Webb had 18 saves last season in 31 games between Double-A Mississippi and Gwinnett, the most compiled by any Atlanta minor leaguer. 

“I feel good about him,” Snitker said. “His mound presence, the way he goes about it, his ability to throw strikes.” 

Webb’s importance increased Monday when right-hander Chad Sobotka was placed on the 10-day injured list with a left abdominal strain. The Braves recalled lefty Grant Dayton from Gwinnett, where he posted a 1.69 ERA.

The Camargo experiment

Johan Camargo was not in the lineup on Monday after playing the previous four games at four different positions. Snitker was pleased with how Camargo adapted defensively to the different spots. 

“He seemed to handle it pretty good,” Snitker said. “As he does more of it, it becomes the normal thing. So far he’s done a really good job.”

Camargo was 5-for-17 (.294) with a triple and scored two runs over those four games. 

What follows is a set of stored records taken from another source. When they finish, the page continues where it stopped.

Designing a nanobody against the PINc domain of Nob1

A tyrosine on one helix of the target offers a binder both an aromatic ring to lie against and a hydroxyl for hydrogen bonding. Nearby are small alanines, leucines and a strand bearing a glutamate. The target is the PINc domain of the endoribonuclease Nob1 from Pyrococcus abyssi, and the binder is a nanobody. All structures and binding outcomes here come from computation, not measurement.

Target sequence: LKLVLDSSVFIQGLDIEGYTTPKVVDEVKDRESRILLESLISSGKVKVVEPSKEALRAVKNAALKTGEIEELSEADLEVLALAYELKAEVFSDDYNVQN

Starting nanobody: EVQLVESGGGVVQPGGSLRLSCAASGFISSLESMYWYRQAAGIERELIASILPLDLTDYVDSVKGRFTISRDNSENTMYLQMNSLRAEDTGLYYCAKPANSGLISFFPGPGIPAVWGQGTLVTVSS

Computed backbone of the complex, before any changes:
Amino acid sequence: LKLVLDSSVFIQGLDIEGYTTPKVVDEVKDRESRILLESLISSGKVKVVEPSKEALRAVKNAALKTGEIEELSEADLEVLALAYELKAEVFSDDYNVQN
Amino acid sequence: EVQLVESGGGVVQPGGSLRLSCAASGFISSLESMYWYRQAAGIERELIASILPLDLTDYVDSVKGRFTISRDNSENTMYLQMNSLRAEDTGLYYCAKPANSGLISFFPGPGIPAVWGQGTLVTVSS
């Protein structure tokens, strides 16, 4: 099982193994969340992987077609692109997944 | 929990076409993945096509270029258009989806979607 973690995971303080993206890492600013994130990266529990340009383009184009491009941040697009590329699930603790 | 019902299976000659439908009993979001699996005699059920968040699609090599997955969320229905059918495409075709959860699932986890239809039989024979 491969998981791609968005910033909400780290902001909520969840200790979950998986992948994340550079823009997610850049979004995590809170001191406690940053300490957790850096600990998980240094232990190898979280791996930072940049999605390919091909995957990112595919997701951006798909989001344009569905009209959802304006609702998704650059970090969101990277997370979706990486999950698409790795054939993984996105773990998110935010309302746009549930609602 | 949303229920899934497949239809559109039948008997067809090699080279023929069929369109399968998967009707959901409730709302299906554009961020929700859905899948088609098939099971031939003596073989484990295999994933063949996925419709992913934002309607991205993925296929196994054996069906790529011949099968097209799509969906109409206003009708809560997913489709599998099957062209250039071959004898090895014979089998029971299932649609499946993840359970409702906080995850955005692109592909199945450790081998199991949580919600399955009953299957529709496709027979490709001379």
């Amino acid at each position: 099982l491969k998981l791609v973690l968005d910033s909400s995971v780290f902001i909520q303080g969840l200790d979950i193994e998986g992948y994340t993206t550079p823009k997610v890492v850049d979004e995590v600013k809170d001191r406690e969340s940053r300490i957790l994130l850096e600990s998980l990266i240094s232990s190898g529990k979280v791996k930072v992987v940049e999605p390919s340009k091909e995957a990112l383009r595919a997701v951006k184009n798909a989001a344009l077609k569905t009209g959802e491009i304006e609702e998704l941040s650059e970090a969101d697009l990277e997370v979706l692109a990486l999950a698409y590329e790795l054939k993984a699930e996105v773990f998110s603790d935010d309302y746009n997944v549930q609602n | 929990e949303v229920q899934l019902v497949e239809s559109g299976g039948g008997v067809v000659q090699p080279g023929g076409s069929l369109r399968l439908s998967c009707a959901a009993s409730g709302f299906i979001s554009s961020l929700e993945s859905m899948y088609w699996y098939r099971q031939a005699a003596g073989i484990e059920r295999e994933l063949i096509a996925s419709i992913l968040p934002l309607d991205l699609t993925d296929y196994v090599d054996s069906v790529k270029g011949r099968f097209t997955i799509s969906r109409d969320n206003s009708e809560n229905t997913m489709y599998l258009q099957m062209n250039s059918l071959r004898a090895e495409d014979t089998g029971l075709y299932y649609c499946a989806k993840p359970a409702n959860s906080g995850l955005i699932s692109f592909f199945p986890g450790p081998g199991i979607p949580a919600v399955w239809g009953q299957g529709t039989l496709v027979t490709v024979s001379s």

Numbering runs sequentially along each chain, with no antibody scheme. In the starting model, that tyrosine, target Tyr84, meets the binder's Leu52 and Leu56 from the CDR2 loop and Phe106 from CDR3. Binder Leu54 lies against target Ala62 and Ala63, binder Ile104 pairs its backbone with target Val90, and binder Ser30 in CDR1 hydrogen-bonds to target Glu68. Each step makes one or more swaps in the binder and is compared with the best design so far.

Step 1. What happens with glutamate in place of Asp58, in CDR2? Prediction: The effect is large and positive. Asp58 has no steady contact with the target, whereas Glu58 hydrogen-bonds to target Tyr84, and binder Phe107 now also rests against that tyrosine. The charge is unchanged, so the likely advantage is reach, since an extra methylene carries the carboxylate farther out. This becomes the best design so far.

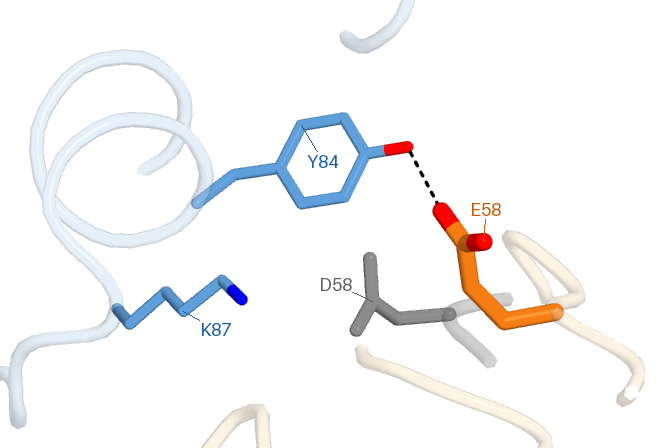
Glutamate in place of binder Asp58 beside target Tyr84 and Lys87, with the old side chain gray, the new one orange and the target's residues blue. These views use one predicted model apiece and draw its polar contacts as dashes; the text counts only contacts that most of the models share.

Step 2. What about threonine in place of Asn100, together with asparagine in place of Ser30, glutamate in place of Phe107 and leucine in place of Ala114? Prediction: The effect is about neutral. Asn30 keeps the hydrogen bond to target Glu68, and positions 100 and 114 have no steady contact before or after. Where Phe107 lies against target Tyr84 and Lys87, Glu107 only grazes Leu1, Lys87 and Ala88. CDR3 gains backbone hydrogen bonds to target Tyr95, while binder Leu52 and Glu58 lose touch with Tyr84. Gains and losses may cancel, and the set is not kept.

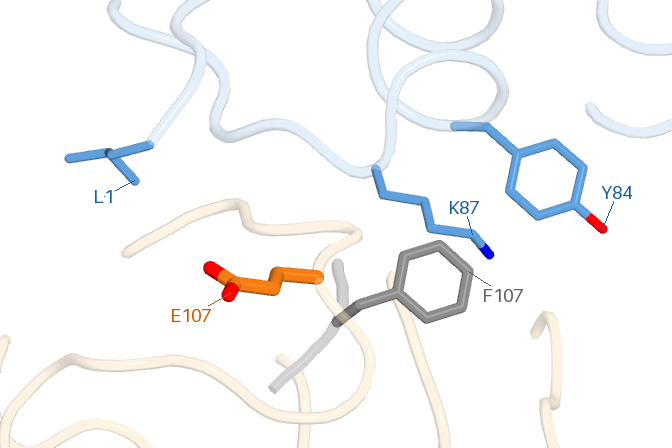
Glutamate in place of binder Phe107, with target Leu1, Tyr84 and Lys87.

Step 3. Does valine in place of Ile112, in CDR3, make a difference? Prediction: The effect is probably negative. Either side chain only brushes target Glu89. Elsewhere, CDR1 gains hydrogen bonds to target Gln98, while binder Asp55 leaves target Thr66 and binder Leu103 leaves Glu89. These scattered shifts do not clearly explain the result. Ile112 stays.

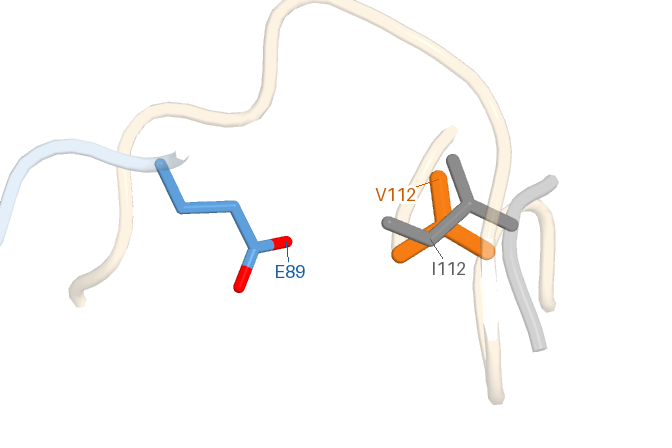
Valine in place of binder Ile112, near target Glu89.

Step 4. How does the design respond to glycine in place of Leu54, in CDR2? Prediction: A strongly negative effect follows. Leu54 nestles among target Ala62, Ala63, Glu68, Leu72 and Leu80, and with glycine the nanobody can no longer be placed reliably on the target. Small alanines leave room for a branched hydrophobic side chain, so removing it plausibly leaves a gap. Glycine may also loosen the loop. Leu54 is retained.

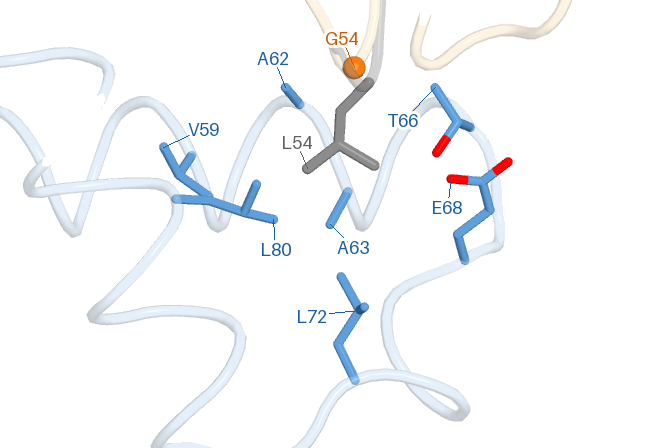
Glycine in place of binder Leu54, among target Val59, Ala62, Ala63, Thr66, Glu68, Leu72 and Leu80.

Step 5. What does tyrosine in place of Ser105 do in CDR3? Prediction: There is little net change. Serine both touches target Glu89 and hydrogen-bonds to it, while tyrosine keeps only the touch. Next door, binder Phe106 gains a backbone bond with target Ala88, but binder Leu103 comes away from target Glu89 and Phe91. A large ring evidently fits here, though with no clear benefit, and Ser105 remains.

San Diego rookie Tatis sidelined

Fernando Tatis Jr., San Diego’s hot-shot rookie shortstop, did not play on Monday and could miss more time. San Diego manager Andy Green said the club hasn’t decided what to do about Tatis, who pulled his hamstring on Sunday while making an awkward stretch to receive a toss on a force play. Tatis was able to get up and walk off the field on his own power. 

Tatis had a career-high three hits against the Nationals before his injury. He is batting .300 and leads the club in hits (30) and stolen bases (six). 

“He’s on the active roster,” Green said. “We prefer not to play him. We’re not ready to make a final determination what it will be for the long run.”